Zero and One-dimensional Probes with N=8 Supersymmetry

TL;DR

This paper analyzes the symmetry structure of N=8 quantum mechanics related to D0-brane probes in type I' string theory, resolving supersymmetry puzzles and exploring implications for string theory and M theory.

Contribution

It clarifies how supersymmetry is preserved in N=8 quantum mechanics with gauge constraints and central charges, providing insights into D0-brane dynamics and matrix models.

Findings

Supersymmetry is preserved despite boson-fermion imbalance.

Zero-point energy results in a linear potential consistent with supersymmetry.

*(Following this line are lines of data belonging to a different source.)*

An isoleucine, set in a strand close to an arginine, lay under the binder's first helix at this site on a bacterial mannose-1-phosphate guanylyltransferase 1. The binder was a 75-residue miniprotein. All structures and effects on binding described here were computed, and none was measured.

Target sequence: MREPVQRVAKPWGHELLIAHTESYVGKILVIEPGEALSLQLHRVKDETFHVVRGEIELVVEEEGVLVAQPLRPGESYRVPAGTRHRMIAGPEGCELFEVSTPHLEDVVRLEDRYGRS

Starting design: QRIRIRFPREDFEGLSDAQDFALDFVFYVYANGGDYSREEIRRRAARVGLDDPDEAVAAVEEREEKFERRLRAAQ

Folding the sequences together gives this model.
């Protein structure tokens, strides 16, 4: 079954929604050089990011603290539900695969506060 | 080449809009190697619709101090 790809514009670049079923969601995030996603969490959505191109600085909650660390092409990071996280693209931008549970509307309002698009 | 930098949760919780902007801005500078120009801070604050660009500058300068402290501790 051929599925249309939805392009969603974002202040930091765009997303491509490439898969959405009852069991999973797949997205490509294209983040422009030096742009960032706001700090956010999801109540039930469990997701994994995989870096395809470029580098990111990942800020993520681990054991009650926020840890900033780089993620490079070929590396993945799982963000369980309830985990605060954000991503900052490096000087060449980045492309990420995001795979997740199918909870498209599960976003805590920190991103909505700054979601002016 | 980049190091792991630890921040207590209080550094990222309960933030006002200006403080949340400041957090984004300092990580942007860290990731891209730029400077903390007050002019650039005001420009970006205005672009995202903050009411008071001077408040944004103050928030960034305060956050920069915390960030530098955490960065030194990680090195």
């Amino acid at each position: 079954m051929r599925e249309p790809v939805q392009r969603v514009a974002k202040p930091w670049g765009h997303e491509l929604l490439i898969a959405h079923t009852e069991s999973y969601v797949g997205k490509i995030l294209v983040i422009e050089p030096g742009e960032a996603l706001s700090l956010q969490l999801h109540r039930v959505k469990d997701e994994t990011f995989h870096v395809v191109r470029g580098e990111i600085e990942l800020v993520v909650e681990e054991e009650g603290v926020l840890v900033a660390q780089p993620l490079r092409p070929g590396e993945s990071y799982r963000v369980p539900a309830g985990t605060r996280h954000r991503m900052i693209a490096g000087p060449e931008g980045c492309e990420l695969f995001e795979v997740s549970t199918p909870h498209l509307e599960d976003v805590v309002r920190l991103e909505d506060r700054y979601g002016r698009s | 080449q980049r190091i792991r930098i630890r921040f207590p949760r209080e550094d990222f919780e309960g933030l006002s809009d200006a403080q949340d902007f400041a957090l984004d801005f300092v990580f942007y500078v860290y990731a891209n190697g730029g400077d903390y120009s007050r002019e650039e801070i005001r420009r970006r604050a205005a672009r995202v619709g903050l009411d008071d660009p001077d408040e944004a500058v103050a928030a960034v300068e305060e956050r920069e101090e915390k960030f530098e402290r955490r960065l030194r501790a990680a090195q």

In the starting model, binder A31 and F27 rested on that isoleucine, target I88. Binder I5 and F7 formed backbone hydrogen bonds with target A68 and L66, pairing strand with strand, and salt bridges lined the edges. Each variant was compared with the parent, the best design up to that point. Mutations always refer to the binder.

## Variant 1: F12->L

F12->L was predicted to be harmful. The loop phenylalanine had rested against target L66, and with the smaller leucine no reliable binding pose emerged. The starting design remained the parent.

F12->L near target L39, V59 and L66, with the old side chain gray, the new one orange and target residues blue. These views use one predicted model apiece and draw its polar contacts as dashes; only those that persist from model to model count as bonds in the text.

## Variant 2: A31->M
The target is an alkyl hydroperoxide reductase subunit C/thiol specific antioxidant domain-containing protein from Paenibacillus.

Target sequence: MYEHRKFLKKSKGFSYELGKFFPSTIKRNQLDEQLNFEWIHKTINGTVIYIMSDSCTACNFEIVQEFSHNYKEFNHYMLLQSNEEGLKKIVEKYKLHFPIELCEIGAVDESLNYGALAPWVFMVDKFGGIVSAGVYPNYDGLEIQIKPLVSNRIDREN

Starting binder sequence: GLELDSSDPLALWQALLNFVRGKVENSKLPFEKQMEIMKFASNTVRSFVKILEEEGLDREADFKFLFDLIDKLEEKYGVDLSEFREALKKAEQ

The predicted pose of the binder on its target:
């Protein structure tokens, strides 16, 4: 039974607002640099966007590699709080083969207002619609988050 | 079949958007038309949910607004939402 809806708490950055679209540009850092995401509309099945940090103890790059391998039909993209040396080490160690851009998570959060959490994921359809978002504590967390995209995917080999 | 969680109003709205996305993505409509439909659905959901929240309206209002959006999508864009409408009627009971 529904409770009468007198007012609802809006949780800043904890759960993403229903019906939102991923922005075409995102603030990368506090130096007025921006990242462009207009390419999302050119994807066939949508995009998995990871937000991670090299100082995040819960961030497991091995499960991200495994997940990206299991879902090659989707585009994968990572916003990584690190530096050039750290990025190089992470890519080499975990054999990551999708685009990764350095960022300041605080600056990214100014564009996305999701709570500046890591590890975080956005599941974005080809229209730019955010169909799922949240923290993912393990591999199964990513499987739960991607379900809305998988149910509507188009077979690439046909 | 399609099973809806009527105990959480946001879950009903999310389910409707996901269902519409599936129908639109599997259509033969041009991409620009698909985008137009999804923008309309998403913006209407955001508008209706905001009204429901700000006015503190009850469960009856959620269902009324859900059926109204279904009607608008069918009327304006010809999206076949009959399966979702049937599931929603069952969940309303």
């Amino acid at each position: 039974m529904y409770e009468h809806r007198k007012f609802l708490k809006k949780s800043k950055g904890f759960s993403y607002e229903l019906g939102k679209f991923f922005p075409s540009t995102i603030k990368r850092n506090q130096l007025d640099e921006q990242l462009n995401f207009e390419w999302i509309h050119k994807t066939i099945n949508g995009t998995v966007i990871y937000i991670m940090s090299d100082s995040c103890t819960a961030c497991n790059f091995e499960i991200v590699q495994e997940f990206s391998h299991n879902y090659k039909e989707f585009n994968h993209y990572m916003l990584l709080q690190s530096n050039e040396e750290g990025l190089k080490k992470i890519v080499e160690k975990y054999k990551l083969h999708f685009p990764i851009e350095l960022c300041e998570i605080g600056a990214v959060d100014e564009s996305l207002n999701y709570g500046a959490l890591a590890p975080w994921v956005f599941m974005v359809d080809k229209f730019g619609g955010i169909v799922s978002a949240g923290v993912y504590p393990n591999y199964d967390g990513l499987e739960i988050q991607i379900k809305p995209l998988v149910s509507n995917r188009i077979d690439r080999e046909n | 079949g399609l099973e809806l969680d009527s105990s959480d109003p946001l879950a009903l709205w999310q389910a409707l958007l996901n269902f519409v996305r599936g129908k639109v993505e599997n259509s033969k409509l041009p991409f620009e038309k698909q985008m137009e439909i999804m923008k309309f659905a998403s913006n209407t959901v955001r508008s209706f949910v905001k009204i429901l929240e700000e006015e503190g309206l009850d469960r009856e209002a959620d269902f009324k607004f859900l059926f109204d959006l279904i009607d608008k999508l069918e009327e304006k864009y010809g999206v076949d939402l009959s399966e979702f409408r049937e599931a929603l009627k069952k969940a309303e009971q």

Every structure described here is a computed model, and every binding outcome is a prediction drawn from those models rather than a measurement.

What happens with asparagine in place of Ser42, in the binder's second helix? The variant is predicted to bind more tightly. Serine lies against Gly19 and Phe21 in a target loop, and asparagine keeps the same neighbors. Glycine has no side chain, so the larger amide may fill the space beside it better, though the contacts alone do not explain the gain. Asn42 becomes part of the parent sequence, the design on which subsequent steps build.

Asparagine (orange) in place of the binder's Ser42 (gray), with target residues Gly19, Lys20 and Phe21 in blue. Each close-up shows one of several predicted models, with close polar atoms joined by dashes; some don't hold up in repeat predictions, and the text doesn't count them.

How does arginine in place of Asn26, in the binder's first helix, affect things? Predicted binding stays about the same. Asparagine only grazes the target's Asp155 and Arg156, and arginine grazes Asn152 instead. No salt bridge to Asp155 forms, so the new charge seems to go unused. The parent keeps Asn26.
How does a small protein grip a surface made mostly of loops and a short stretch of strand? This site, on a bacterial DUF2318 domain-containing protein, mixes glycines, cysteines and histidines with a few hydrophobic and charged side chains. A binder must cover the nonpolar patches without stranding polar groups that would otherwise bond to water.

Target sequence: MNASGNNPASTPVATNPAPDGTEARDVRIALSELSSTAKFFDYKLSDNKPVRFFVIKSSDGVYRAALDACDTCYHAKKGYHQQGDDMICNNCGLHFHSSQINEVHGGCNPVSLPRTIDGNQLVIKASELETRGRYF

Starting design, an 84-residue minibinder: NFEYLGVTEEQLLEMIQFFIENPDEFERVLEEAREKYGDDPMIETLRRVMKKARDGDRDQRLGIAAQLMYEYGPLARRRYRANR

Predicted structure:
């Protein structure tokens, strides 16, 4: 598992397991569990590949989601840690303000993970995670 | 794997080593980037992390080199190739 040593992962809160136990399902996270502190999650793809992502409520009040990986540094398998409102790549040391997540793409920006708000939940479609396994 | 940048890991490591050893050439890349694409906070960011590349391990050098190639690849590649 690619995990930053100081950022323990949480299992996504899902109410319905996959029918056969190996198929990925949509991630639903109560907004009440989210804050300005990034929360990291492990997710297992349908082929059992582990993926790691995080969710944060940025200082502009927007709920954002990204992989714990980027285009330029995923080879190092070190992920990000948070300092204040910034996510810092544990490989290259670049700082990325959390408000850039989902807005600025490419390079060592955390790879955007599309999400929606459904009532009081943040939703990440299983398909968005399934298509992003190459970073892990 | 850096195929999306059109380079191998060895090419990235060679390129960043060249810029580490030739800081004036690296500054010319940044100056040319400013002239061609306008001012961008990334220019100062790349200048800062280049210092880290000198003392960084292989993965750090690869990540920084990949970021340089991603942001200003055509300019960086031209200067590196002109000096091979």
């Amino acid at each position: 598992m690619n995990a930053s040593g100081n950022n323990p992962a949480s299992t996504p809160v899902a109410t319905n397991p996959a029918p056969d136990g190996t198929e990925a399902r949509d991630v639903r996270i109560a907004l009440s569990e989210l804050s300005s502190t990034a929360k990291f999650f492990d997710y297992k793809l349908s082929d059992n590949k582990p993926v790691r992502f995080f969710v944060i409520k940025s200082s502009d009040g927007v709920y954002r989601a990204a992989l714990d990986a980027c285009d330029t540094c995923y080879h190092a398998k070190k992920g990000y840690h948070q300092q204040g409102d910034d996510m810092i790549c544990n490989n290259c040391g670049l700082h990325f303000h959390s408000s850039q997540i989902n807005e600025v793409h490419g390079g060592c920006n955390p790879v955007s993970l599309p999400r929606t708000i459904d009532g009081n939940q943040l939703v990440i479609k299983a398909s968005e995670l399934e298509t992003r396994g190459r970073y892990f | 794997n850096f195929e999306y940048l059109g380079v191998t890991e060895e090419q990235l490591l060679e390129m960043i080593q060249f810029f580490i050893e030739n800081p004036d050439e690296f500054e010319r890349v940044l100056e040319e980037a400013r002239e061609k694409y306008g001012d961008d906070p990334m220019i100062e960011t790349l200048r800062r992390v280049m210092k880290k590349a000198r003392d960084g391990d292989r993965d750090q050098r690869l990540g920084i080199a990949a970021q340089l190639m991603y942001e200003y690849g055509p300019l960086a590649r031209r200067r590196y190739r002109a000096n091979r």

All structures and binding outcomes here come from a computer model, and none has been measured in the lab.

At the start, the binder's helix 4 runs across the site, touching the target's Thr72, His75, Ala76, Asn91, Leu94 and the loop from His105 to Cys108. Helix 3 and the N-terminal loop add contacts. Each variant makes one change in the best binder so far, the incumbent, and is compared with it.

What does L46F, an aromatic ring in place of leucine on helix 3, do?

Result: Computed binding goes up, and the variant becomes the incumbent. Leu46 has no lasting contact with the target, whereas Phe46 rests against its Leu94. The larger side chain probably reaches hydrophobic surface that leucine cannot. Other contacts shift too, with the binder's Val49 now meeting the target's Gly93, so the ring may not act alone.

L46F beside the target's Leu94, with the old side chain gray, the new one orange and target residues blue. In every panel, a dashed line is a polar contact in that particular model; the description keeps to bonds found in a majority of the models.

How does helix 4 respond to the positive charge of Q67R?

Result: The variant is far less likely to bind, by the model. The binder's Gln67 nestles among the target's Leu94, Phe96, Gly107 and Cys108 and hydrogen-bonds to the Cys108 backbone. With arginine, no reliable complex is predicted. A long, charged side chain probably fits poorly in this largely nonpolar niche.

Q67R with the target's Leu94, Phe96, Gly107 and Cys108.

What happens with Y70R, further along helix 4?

The metric remains largely unconstrained by the analysis.

Abstract

We study the symmetry structure of N=8 quantum mechanics, and apply it to the physics of D0-brane probes in type I' string theory. We focus on the theory with a global $Spin(8)$ R symmetry which arises upon dimensional reduction from $2d$ field theory with $(0,8)$ supersymmetry. There are several puzzles involving supersymmetry which we resolve. In particular, by taking into account the gauge constraint and central charge we explain how the system preserves supersymmetry despite having different numbers of bosonic and fermionic variables. The resulting zero-point energy leads to a linear potential consistent with supersymmetry, and the metric is largely unconstrained. We discuss implications for type I' string theory and the matrix model proposal for M theory.